Robert Crump appeals the lower court’s denial of his petition to modify a Montana court’s award of joint custody to him and Carolyn Crump, of their four children. We dismiss the appeal.

FACTS

Mr. and Mrs. Crump were granted a decree of divorce on December 7, 1983, by a Montana district court. Prior to a hearing on the issue of child custody, Mrs. Crump moved with the parties’ four children from Montana to Utah. In August 1985, the Montana district court awarded Mr. Crump and Mrs. Crump joint legal custody of the children, with primary physical custody awarded to Mrs. Crump. In February 1989, Mr. Crump filed a petition in Utah to modify the Montana custody decree. The petition alleged a material change of circumstances, and urged that Mr. Crump be awarded primary physical custody of the children. Mr. Crump resided in Montana at the time he filed his petition, and has been a resident of that state at all times relevant to the present case. On April 24 and May 4 of 1990, the trial court in Utah heard evidence and denied the petition to modify the prior custody decree. However, the court made a slight change in the visitation provisions and modified the child support provisions of that decree.
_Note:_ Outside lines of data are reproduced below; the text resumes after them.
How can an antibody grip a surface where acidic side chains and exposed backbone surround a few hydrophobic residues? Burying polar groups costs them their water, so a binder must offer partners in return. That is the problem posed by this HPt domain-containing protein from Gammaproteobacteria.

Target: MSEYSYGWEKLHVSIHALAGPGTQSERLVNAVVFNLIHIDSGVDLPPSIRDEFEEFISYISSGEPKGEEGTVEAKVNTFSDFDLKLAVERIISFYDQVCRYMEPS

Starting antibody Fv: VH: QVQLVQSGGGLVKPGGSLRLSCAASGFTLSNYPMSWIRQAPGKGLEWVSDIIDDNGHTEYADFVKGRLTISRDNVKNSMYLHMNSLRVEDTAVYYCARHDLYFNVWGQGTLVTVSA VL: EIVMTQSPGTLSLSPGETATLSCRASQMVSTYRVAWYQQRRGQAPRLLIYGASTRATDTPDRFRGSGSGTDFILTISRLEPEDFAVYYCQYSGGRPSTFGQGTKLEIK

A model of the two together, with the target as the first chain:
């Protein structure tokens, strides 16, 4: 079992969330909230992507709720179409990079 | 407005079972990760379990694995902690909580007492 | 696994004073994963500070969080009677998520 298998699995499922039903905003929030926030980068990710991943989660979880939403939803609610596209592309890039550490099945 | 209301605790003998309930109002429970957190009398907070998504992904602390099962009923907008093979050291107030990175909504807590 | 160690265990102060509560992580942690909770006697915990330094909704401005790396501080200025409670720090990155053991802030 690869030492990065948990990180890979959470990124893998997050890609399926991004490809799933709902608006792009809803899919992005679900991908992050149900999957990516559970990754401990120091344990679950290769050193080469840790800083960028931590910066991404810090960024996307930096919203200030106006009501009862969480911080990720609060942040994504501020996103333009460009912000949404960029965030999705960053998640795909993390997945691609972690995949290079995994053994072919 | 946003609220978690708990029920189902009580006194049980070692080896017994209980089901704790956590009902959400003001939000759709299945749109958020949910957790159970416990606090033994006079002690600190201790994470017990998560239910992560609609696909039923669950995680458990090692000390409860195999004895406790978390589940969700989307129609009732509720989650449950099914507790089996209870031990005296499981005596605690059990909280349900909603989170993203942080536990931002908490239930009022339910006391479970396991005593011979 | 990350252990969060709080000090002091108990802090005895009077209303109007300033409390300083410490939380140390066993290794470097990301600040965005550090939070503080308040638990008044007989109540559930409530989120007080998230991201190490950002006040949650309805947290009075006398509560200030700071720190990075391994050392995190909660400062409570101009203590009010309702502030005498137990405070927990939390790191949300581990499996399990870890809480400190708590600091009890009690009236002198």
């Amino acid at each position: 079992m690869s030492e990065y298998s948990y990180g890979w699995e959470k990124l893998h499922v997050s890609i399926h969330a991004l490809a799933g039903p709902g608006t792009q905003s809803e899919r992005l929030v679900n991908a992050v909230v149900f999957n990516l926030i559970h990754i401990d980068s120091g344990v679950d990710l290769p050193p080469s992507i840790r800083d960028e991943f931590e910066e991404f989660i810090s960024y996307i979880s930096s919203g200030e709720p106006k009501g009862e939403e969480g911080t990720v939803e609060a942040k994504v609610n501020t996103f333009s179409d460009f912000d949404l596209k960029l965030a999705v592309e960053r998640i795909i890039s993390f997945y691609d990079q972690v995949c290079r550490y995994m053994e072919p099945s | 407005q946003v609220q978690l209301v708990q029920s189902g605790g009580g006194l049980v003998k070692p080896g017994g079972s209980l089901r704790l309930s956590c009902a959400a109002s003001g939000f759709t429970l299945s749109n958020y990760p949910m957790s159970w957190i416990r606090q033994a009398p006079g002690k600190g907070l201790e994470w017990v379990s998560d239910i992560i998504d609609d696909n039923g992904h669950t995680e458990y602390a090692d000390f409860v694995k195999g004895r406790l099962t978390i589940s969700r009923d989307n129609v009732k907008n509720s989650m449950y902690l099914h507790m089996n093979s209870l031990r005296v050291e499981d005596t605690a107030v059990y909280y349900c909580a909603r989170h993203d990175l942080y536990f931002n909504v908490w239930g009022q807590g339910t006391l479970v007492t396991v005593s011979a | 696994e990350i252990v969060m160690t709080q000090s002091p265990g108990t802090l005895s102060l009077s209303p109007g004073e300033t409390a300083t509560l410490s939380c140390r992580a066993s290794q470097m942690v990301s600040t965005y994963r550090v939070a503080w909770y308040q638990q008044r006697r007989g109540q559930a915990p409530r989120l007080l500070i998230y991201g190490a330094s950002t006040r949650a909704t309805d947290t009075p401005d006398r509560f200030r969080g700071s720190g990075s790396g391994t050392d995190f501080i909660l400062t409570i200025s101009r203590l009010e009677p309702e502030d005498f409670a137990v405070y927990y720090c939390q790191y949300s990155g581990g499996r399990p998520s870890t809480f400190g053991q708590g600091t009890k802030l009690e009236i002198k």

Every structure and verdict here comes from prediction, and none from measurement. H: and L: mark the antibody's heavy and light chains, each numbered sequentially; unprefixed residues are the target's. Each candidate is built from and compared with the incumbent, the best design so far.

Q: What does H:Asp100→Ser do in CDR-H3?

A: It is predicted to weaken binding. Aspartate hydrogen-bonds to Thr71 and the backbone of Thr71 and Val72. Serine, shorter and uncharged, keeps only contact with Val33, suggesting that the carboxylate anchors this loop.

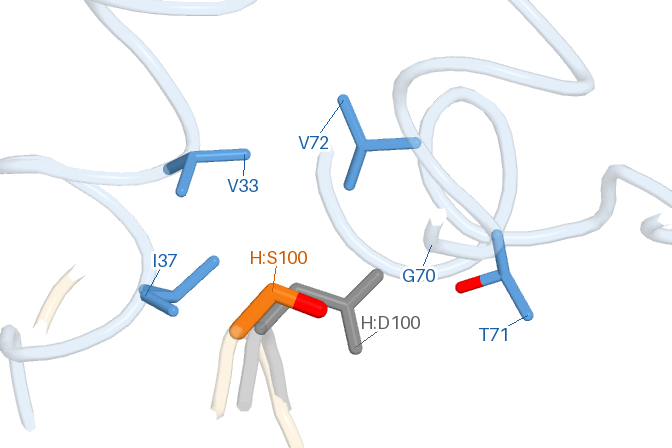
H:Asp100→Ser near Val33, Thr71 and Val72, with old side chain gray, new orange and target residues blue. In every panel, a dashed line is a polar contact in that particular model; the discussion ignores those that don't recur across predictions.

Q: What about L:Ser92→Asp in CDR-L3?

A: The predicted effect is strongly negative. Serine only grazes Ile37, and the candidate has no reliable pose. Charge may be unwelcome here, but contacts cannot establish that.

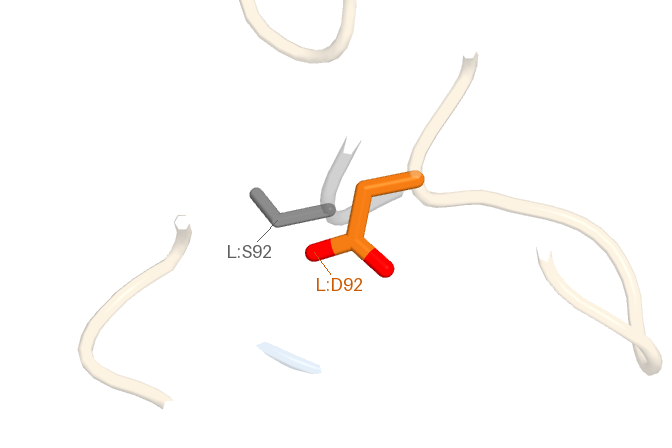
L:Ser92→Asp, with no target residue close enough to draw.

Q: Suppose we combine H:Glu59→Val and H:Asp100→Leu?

Mr. Crump appeals the trial court’s denial of his petition to modify the custody order. On appeal, Mr. Crump raises three issues, claiming: (1) the trial court committed error in applying the standard for reviewing a petition to modify a child custody award; (2) the trial court abused its discretion in not modifying the award; and (3) the trial court committed error in failing to admit certain evidence.

JURISDICTION

A threshold issue is whether or not this court has jurisdiction to hear the appeal. If a court lacks jurisdiction “it has not power to entertain the suit.” Curtis v. Curtis, 789 P.2d 717, 726 (Utah App.1990) (citation omitted). Not only can a court not entertain the suit, the parties cannot cure the jurisdictional defect by waiver or consent. Mrs. Crump’s argument, and the dissent’s assertion that because “Mr. Crump voluntarily and affirmatively engaged the Utah courts ... he waived any question regarding authority of the Utah courts to decide the issue ... and has thus waived any objection to the district court's authority to exercise its jurisdiction,” is without merit. We have held that

while defects in personal jurisdiction can be waived, subject matter jurisdiction [1174]*1174goes to the very power of a court to entertain an action. A lack of subject matter jurisdiction cannot be stipulated around nor cured by a waiver. A lack of subject matter jurisdiction can be raised at any time and when subject matter jurisdiction does not exist, neither the parties nor the court can do anything to fill that void.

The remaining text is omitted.